TASK STATEMENT: What number of lines in the data below contain the string "also"? Answer with that number alone.

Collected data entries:
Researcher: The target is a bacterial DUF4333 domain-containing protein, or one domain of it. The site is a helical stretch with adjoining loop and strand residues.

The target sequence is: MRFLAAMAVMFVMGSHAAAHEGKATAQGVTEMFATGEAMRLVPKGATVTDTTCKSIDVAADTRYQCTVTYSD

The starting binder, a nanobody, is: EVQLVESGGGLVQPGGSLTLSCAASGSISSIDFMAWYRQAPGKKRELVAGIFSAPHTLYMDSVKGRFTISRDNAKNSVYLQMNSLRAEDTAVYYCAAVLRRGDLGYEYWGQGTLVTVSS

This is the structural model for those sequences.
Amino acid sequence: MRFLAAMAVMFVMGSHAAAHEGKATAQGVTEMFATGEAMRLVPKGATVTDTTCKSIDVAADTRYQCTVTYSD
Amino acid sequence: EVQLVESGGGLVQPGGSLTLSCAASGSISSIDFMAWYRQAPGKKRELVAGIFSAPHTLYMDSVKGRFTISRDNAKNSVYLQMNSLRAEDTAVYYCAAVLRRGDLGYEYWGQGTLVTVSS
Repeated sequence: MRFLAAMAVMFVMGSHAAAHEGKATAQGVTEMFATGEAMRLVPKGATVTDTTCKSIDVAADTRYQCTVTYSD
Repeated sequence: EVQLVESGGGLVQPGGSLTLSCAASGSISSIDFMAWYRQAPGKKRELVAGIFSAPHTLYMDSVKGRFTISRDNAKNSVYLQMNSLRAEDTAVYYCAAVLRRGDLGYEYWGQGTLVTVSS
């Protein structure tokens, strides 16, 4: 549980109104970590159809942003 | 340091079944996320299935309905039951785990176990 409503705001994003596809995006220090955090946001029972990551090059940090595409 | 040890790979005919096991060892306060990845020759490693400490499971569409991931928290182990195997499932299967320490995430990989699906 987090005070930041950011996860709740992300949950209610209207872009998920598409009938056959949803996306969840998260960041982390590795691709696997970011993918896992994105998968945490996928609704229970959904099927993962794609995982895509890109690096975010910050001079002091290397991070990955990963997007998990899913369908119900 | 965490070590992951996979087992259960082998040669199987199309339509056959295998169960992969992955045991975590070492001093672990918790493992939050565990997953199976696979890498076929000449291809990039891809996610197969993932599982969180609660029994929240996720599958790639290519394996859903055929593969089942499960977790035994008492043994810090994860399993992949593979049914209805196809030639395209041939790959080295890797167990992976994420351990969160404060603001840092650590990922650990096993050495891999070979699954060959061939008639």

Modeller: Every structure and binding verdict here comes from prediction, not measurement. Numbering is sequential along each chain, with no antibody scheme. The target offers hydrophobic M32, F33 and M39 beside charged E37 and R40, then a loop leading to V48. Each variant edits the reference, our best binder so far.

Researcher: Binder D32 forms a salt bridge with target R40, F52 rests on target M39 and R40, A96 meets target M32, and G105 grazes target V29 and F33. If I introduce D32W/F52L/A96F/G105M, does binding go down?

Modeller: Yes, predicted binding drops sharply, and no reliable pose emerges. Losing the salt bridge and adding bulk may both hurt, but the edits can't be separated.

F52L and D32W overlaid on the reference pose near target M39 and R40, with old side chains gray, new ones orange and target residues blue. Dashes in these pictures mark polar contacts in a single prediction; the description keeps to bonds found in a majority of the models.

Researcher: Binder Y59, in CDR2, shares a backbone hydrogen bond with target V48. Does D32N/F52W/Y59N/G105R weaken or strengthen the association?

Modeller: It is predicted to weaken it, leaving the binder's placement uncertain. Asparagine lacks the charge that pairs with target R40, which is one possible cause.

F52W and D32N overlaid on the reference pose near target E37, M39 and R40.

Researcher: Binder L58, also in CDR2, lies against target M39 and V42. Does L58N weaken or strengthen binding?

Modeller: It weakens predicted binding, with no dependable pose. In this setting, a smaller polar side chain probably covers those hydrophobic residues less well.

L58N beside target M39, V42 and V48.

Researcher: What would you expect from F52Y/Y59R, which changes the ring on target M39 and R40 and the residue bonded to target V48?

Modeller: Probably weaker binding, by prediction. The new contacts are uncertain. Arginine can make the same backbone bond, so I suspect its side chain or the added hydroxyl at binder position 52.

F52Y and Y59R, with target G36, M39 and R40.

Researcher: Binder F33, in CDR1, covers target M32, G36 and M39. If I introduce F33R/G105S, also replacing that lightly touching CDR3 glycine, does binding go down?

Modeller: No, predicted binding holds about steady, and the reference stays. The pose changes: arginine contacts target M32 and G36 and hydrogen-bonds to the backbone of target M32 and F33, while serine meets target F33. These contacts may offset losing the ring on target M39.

RESPONSE: 2